▸ YOUR GOAL: From the data that follows, print exactly the lines starting at the one containing "Trp50 and Met77." and ending at the one containing "Threonine in place of Val101 near"; include both of them and nothing more.

╔══

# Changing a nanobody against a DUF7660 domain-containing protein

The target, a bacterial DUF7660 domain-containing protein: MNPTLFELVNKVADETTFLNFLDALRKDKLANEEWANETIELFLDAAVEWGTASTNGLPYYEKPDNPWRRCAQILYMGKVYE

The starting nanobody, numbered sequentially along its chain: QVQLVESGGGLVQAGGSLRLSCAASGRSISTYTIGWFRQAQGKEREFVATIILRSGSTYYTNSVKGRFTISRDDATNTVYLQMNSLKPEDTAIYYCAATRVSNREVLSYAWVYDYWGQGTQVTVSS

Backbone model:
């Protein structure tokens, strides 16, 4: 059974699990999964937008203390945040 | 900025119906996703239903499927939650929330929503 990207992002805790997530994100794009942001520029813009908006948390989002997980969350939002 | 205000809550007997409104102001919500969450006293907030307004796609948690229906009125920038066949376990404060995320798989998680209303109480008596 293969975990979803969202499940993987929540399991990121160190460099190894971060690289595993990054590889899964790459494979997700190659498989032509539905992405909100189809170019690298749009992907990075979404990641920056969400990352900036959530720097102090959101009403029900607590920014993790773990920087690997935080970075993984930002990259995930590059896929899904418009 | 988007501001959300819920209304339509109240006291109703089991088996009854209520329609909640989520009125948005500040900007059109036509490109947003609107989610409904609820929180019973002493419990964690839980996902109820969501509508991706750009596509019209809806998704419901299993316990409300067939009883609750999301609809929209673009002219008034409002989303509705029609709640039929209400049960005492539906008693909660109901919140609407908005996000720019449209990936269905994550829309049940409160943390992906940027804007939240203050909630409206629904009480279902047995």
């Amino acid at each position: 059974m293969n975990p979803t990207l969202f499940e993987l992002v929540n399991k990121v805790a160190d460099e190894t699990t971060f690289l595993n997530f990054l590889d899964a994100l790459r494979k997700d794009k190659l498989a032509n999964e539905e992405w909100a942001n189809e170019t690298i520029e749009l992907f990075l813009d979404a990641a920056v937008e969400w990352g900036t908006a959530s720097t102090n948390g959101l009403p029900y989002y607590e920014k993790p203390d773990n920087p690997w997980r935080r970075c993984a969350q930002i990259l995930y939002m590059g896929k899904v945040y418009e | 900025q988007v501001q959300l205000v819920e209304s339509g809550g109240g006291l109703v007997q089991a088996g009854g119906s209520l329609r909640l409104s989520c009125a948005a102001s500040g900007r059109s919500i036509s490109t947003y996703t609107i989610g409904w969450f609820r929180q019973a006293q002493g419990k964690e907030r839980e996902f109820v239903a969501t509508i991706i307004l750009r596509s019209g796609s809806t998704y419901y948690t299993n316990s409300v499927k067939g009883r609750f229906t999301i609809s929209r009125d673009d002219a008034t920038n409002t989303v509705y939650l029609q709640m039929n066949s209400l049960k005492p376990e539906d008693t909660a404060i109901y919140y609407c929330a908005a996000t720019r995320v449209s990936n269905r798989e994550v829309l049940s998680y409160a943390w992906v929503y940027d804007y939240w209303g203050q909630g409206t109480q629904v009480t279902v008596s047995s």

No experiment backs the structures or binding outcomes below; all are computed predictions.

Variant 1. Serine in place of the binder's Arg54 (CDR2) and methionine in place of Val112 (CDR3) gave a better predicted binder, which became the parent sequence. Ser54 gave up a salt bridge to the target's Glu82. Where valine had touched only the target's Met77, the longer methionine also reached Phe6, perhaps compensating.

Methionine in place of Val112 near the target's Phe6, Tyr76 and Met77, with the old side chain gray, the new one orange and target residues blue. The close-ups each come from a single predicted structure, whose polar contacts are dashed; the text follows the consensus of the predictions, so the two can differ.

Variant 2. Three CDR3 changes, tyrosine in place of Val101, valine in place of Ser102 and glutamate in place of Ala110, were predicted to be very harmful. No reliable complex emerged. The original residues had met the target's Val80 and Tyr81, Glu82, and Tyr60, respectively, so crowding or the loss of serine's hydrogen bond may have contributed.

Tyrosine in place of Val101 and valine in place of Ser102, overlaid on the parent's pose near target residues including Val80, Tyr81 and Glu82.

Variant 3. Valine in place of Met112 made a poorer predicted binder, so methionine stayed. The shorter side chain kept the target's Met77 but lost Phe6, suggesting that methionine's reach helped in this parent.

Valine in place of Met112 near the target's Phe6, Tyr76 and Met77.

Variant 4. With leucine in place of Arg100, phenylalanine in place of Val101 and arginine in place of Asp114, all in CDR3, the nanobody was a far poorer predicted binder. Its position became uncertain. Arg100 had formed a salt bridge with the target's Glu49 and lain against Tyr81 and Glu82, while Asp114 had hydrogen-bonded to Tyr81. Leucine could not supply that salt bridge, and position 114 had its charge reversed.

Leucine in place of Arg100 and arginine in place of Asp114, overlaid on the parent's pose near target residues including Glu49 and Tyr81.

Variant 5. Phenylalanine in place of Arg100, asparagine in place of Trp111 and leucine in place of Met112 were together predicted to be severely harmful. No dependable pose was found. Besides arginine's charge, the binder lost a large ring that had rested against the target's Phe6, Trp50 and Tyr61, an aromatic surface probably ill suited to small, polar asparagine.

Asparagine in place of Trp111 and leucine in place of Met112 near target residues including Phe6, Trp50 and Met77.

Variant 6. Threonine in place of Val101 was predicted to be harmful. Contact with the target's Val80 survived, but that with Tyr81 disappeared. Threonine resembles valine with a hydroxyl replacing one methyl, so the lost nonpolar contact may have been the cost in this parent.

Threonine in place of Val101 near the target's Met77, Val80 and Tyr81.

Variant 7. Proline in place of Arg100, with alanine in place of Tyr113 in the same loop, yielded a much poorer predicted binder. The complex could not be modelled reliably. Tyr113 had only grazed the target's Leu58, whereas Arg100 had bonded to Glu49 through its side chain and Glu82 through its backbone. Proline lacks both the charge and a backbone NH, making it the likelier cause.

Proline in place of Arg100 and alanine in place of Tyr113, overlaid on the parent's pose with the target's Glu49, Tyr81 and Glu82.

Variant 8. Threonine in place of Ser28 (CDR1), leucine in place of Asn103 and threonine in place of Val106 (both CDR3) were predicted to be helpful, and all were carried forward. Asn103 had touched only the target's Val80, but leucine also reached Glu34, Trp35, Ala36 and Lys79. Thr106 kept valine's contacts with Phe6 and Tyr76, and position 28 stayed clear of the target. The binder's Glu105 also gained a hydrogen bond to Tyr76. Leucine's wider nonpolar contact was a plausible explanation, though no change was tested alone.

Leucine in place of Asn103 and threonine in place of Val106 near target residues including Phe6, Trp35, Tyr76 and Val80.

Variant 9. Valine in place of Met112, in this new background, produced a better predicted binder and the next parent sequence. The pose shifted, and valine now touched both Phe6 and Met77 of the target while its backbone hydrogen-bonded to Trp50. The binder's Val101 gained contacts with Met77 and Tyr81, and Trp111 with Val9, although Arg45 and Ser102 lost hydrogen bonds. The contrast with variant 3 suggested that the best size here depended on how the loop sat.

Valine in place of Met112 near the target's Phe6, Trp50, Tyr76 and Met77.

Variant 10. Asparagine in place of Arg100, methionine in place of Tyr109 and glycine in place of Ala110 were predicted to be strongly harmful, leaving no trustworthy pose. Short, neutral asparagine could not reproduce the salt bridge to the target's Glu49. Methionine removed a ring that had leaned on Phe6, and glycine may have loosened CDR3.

╚══

▸ ANSWER TO THE EXERCISE:
Asparagine in place of Trp111 and leucine in place of Met112 near target residues including Phe6, Trp50 and Met77.

Variant 6. Threonine in place of Val101 was predicted to be harmful. Contact with the target's Val80 survived, but that with Tyr81 disappeared. Threonine resembles valine with a hydroxyl replacing one methyl, so the lost nonpolar contact may have been the cost in this parent.

Threonine in place of Val101 near the target's Met77, Val80 and Tyr81.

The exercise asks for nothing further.